Saí daquela primeira sessão com instruções de alongamentos para serem realizadas em casa e tratar a tendinite. Os exercícios eram fáceis – num deles, eu simplesmente tocava a parede com os dedos direcionados para baixo e depois encostava a palma da mão na parede –, mas aliviaram tanto a tensão muscular que, três vezes por dia, eu aguardava com expectativa meu ritual. Nas sessões semanais na clínica, o fisioterapeuta alongava meus músculos encurtados e acrescentava exercícios de força para reduzir problemas futuros. Em poucos dias, senti algum alívio da dor, e o retorno quase total ao normal veio em apenas dois meses.
Com a minha vivência, percebi que a fisioterapia pode tratar até problemas de longo prazo e que eu não enfrentaria meses e meses de tratamento caro. Em meu caso e no de muitos outros, as sessões se reduzem rapidamente depois que o problema é identificado e começam os exercícios em casa.
Em 2008, a revista New England Journal of Medicine publicou o resultado de um estudo de referência. Esse estudo controlado e randomizado, feito por pesquisadores da Universidade de Ontário Ocidental em London, no Canadá, mostrou que a fisioterapia combinada à medicação era tão eficaz quanto a cirurgia artroscópica no tratamento da osteoartrite do joelho.
“Muitas articulações com artrite melhoram com o trabalho de força e flexibilidade”, diz o Dr. Robert Litchfield, coautor do estudo, cirurgião ortopédico e diretor médico da Clínica de Medicina Desportiva Fowler Kennedy daquela universidade. Os fisioterapeutas conseguem remover a fonte da dor no joelho quando identificam a causa, como tensão muscular em torno da articulação, e a tratam com exercícios e alongamentos.

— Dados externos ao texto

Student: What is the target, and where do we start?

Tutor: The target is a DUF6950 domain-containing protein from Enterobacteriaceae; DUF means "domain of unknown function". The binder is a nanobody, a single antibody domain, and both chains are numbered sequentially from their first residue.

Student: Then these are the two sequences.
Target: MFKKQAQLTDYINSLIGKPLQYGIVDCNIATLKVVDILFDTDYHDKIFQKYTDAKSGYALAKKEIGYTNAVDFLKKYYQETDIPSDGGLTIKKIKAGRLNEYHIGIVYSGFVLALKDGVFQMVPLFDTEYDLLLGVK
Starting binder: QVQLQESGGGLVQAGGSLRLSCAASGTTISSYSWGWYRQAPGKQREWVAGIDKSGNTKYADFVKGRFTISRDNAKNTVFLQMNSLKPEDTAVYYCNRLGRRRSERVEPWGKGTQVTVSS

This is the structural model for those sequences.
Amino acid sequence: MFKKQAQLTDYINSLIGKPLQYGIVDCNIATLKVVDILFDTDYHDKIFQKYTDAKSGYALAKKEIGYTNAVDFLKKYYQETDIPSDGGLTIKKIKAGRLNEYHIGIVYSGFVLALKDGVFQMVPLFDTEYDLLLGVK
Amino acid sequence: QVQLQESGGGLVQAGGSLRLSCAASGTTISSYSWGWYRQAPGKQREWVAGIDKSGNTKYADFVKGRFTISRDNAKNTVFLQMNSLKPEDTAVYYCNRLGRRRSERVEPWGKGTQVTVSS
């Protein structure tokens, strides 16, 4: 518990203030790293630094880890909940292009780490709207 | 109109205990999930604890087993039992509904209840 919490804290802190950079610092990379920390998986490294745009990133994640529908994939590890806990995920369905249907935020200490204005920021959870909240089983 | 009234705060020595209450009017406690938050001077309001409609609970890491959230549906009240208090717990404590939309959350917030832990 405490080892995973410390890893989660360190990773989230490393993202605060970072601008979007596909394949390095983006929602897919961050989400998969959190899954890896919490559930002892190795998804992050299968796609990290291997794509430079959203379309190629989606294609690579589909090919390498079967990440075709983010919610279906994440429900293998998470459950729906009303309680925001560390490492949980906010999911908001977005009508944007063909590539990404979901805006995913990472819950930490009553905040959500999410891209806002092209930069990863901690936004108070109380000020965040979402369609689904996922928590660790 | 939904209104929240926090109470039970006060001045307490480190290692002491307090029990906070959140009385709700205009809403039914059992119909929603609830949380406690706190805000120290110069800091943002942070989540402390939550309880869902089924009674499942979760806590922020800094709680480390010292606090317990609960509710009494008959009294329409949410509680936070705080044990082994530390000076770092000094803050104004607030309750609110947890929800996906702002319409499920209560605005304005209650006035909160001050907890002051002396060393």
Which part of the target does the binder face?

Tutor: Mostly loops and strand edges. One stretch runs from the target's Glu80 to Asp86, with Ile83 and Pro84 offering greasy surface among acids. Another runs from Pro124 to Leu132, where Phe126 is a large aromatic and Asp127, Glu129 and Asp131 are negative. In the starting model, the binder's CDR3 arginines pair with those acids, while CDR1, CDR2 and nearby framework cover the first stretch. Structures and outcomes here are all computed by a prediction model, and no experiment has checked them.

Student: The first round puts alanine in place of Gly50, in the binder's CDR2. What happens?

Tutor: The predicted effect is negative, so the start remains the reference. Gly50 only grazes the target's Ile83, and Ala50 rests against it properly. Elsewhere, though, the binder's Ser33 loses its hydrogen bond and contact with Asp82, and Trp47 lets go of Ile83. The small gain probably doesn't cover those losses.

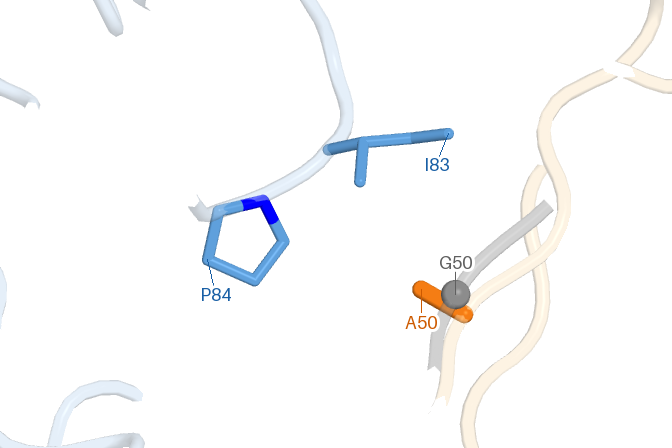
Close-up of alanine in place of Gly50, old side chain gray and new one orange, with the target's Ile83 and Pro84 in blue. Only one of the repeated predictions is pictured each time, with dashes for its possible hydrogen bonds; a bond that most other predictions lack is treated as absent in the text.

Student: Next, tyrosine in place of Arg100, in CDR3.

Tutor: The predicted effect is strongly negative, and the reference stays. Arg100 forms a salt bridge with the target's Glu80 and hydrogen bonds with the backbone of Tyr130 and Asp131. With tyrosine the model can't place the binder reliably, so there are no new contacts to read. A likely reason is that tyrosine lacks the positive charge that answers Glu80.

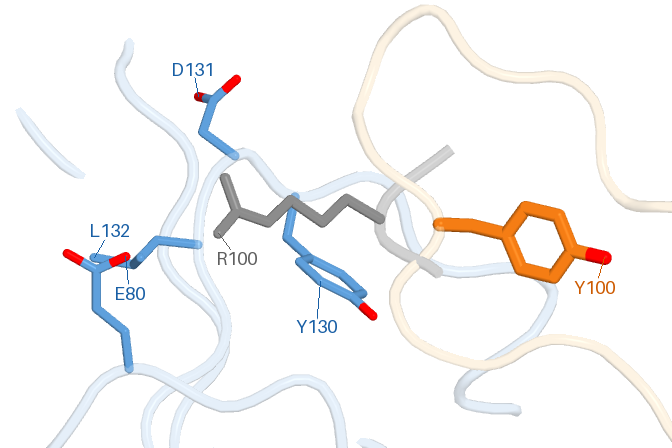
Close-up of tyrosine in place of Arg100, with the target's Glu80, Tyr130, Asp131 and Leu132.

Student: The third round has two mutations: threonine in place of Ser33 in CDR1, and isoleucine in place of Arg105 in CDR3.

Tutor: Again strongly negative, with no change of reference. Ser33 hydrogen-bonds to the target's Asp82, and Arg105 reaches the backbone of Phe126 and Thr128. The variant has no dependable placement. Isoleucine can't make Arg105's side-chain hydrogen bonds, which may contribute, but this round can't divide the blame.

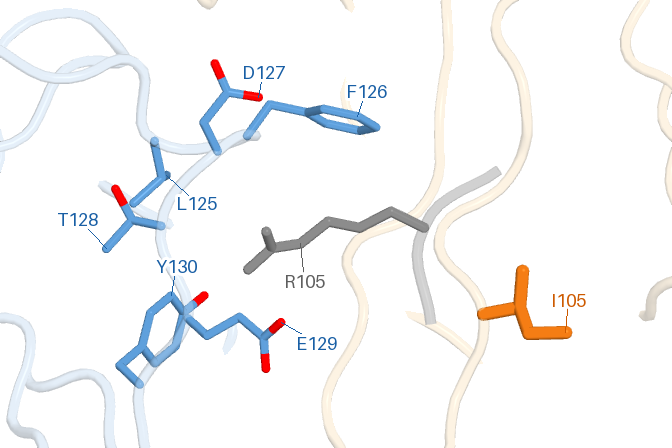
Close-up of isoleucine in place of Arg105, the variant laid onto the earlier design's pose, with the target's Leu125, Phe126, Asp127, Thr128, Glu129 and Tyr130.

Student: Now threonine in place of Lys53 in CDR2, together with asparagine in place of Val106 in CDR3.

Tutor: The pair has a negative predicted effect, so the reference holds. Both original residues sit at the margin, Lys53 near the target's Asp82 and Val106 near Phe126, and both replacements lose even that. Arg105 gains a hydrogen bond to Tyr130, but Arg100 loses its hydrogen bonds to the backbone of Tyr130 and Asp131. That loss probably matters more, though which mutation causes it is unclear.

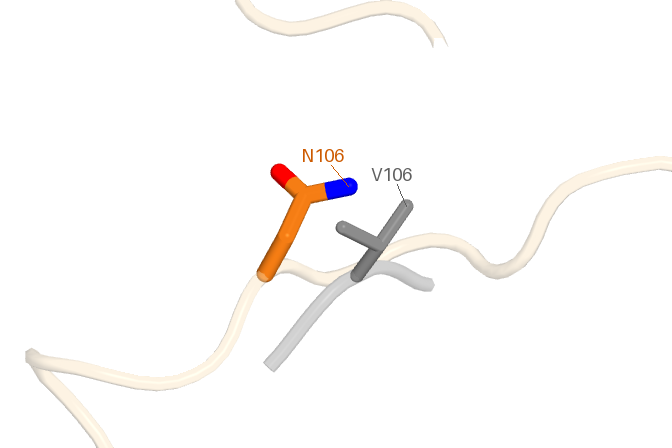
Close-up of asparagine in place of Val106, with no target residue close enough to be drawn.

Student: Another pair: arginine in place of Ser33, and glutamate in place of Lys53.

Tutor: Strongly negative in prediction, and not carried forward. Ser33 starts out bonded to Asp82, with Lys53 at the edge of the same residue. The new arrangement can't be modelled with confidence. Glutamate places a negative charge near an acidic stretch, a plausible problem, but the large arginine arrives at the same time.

“Fazemos uma avaliação biomecânica que leva tudo em conta: da tensão e da fraqueza muscular ao modo como a articulação se move”, explica o fisioterapeuta Greg Alcock, coordenador clínico e de pesquisa da clínica Fowler Kennedy. “Com base nisso, receitamos um curso de ação que pode incluir exercícios para acalmar [o músculo ou a articulação inflamada] ou atacar os fatores que contribuem para o problema.” Litchfield acrescenta que “os fisioterapeutas são ótimos para olhar o quadro completo”.

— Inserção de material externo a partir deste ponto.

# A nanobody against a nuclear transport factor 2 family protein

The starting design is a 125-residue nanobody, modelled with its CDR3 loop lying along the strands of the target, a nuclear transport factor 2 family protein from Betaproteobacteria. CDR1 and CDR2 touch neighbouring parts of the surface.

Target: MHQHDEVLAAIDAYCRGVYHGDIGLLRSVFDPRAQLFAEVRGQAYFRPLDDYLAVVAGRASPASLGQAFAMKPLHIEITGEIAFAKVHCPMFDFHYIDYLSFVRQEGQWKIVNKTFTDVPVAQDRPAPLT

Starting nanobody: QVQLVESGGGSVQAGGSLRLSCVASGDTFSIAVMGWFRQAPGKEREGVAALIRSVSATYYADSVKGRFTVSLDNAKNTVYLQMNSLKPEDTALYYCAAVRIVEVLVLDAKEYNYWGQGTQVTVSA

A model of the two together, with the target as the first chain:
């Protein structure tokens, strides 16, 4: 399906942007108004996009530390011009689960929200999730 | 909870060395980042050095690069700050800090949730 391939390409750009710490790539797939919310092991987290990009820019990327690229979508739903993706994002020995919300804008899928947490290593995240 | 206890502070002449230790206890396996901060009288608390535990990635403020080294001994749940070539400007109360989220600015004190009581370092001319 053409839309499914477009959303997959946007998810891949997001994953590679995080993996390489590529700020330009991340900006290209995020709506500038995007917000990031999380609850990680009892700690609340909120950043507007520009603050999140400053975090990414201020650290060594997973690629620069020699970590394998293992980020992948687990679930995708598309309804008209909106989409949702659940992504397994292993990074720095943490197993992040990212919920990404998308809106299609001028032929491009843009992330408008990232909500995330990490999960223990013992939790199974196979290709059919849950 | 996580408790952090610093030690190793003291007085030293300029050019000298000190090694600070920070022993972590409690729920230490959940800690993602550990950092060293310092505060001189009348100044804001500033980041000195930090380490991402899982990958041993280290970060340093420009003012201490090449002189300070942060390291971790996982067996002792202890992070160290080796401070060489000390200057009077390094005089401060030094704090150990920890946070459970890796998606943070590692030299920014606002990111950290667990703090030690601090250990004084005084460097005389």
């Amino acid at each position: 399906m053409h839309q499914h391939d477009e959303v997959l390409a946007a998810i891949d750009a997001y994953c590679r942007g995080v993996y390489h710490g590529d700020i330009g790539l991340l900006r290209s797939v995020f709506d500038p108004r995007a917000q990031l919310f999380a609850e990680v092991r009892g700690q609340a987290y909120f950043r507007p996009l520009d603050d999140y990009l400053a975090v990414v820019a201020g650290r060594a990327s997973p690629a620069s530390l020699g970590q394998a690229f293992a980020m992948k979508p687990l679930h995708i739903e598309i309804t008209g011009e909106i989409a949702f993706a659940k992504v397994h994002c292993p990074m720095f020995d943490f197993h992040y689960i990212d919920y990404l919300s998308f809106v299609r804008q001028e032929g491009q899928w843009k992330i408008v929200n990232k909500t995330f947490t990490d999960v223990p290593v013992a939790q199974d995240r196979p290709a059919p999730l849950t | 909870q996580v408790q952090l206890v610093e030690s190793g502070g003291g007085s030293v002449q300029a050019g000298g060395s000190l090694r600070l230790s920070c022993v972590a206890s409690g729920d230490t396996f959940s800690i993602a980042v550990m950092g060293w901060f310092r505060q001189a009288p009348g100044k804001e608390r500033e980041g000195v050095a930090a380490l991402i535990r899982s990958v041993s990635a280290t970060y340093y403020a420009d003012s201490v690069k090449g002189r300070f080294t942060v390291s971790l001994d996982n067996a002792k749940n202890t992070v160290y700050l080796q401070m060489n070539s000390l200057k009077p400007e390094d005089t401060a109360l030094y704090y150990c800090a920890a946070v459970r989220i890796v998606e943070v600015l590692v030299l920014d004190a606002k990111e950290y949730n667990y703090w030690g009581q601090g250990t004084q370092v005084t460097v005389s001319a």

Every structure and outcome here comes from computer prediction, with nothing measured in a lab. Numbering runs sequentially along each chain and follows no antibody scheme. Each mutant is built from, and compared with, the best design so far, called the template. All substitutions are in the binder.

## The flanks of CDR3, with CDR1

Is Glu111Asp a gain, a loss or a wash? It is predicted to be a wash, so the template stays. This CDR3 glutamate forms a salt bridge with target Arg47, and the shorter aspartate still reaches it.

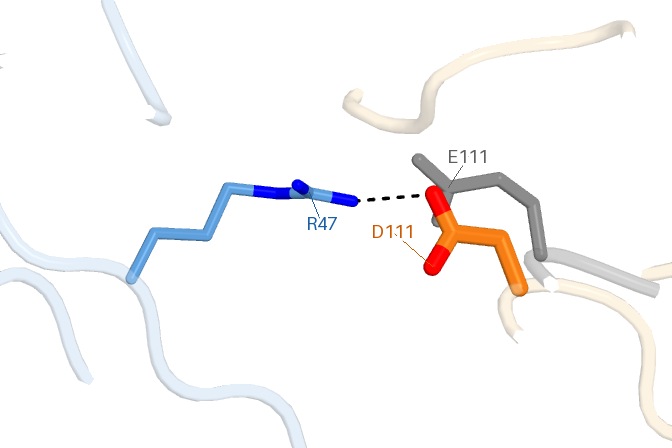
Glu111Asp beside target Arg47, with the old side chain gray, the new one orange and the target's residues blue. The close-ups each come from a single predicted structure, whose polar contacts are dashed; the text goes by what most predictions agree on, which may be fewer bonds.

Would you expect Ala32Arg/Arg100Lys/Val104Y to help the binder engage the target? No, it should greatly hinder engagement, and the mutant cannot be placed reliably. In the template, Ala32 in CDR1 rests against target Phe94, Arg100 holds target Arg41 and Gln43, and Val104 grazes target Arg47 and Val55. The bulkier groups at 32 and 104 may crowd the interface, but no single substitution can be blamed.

Os programas de fisioterapia conseguem aliviar a dor crônica, dependendo da causa, fortalecendo os músculos que cercam as articulações ou os músculos doloridos. Um estudo dinamarquês com mulheres com osteoporose, cuja dor crônica estava ligada a fraturas por compressão da coluna, constatou que as pacientes usaram bem menos analgésicos e relataram melhora da qualidade de vida depois de apenas dez semanas de um programa de fisioterapia projetado para aumentar o equilíbrio e estabilizar a coluna lombar.
Problemas como má postura, tensão muscular ou artrite podem provocar dor nas costas. O tratamento dependerá da causa do problema, mas alguns princípios comuns se aplicam. Paul VanWiechen, diretor de fisiologia do exercício da Clínica Cleveland do Canadá, aconselha uma abordagem tripla: gestão do peso corporal (para reduzir a pressão sobre as articulações), fortalecimento muscular (para melhorar a mobilidade e reduzir a recorrência) e a “repadronização” dos músculos.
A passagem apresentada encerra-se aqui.